Posted by: pwhayes 10-31-99 4:56 AM 
Chicken Tetrazzini 
6 ounces fettucine 
2 teaspoons canola oil 
3 stalks leek, finely chopped 
6 ounces button mushrooms, quartered 
1 teaspoon fresh rosemary, chopped 
3 tablespoons all-purpose flour 
3 cups chicken broth, defatted 
1/2 cup 1% milk 
2 cups cooked chicken breast halves, cubed 
fresh lemon juice, to taste 
salt, to taste 
fresh ground pepper, to taste 
1/2 cup parmesan cheese, grated 
1/4 cup fine dry breadcrumbs 
1 lemon zest, grated 
1 tablespoon fresh parsley, finely chopped 
Preheat oven to 425F. and lightly oil a 3-quart baking dish or coat it with nonstick spray. 
Cook fettucine in boiling salted water until al dente, about 8 minutes.
Drain and refresh under cold running water; drain and set aside. 
Meanwhile, in a large skillet, heat oil over medium heat. 

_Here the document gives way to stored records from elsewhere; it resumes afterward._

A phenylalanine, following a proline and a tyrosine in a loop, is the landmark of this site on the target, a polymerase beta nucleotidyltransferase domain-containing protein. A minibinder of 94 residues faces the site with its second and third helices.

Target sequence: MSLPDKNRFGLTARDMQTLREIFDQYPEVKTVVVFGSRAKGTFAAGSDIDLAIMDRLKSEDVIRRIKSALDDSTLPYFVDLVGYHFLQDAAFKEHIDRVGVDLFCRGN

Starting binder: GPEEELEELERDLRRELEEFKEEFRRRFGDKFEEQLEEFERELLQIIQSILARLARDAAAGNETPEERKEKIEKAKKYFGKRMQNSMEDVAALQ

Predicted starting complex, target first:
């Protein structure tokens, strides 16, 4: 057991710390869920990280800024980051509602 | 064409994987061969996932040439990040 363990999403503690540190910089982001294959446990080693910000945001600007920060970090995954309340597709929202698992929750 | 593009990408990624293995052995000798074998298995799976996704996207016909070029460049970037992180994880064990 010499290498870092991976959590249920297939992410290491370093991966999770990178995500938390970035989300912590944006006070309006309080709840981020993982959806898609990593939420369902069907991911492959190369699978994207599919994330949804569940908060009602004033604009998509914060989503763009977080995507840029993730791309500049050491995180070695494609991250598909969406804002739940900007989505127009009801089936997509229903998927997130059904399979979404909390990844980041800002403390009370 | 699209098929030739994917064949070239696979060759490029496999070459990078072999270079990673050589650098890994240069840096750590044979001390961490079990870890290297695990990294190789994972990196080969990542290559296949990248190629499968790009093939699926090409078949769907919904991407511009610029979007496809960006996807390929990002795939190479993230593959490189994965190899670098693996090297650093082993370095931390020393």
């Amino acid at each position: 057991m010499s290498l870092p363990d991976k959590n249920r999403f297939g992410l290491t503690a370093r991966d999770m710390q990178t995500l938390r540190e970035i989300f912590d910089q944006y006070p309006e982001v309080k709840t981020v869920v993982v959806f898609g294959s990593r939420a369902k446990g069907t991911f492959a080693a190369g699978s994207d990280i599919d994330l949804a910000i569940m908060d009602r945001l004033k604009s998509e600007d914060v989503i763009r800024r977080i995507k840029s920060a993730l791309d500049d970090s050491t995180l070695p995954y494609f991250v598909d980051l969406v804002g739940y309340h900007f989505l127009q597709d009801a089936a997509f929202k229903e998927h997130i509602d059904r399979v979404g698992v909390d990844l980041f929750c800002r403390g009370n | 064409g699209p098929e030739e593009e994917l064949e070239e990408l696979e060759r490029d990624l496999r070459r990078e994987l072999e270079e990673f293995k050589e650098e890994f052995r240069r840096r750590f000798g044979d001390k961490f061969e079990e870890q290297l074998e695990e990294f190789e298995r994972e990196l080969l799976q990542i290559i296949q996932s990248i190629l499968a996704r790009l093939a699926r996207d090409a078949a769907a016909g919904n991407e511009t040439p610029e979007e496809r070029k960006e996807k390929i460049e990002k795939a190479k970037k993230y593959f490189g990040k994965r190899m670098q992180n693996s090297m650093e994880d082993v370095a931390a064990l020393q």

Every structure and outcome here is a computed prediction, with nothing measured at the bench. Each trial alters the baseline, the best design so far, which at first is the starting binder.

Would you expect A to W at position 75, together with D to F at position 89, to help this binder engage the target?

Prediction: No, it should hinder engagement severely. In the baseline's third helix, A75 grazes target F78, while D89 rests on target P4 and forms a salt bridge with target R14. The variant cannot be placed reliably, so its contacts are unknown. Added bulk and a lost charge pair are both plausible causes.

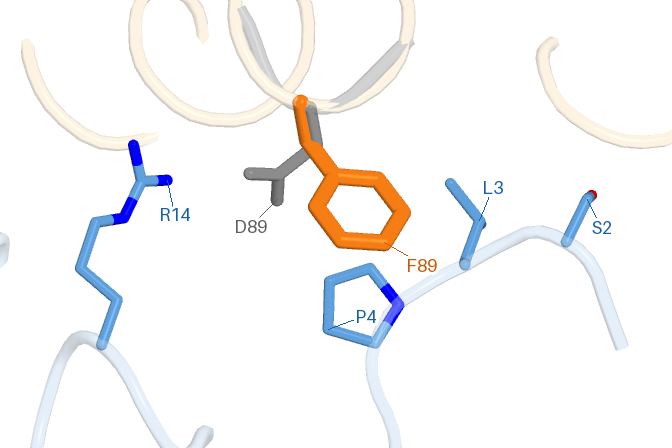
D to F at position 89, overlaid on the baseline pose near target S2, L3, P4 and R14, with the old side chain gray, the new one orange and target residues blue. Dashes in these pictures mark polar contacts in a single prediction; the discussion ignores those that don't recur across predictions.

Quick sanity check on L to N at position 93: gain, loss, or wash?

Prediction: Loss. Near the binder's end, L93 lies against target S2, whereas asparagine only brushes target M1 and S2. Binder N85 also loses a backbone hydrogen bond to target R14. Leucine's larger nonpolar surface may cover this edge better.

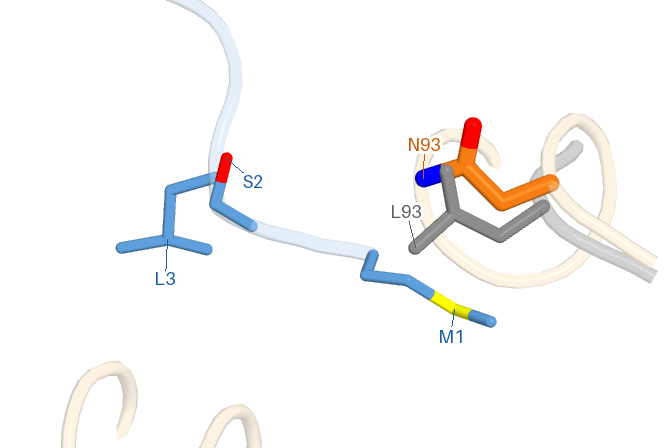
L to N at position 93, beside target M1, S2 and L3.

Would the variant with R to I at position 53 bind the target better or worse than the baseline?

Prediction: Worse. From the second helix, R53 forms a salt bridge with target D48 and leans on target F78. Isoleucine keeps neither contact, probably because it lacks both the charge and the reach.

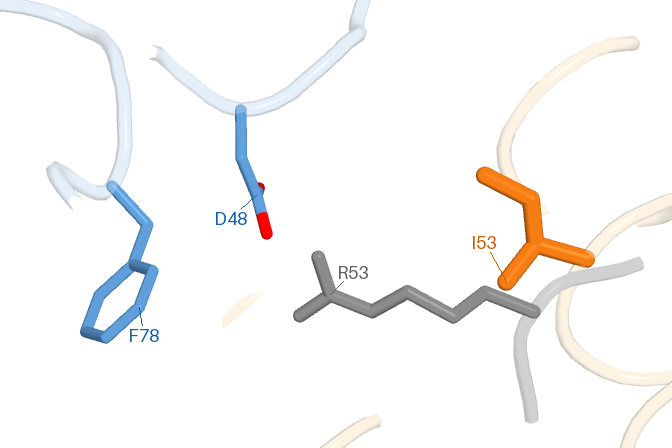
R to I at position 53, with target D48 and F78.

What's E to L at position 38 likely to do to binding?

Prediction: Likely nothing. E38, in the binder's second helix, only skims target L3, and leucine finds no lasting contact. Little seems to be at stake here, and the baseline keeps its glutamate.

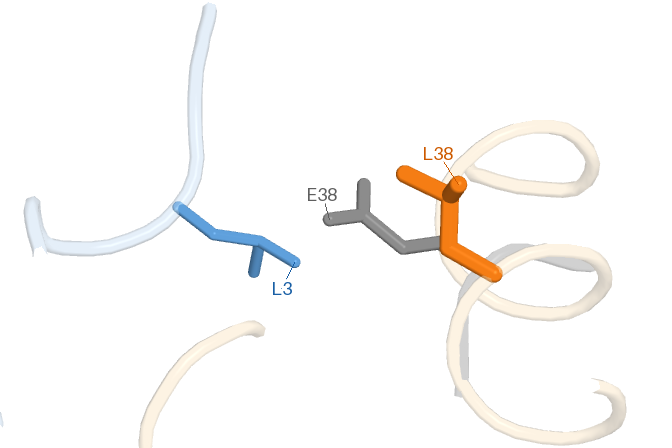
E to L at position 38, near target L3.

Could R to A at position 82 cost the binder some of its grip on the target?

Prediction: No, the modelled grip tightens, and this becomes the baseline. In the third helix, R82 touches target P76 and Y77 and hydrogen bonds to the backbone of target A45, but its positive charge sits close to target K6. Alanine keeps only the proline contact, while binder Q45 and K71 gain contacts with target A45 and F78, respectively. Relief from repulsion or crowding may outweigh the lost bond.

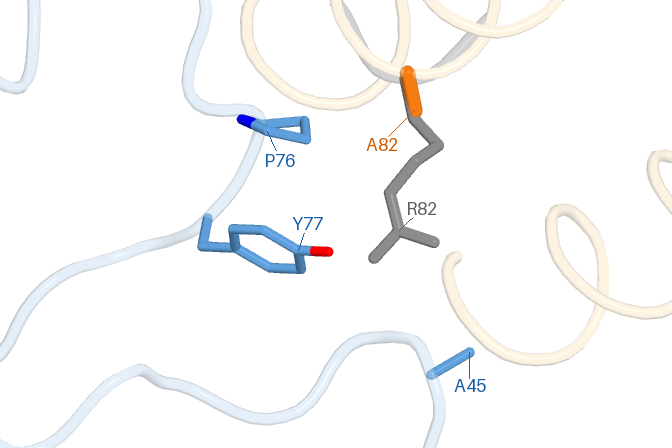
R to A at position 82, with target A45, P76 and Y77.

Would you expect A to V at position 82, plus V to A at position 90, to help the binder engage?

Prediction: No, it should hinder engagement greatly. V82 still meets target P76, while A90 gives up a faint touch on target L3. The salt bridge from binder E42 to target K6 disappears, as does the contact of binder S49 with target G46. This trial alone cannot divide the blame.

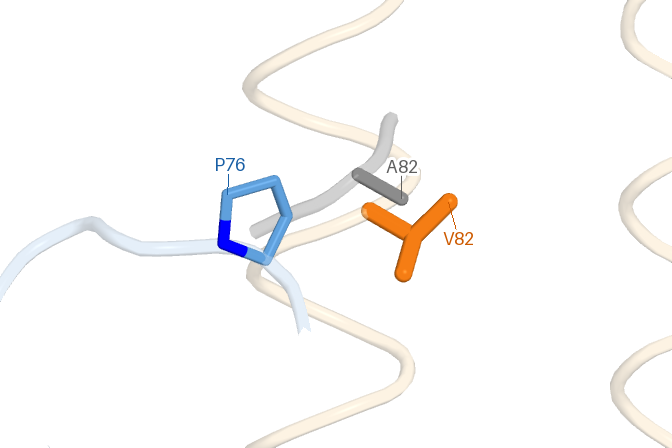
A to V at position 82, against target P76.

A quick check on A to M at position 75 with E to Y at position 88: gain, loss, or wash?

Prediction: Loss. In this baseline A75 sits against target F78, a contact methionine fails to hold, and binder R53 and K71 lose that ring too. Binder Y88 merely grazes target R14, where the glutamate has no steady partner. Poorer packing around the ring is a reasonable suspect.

Add leeks and cook, stirring until lightly browned, 6 to 8 minutes. 
Add mushrooms and 1/2 teaspoon rosemary; cook stirring, until softened, about 5 minutes. 
Add flour and cook, stirring, for 1 minute. 
Add chicken broth and milk; bring to a boil, stirring, until slightly thickened, about 4 minutes more.
Remove form heat and stir in chicken. 
Season with lemon juice, salt and pepper. 
Gently mix reserved fettucine into chicken mixture and spoon into prepared baking dish. 
In a small bowl, combine Parmesan, breadcrumbs, lemon zest, parsley and remaining 1/2 teaspoon rosemary. 
Season with salt and pepper. 
Sprinkle mixture over casserole. (The casserole will keep, covered, in refrigerator for up to 2 days.) 
Bake casserole for 20 to 30 minutes, or until bubbling. Let stand for 5 minutes before serving.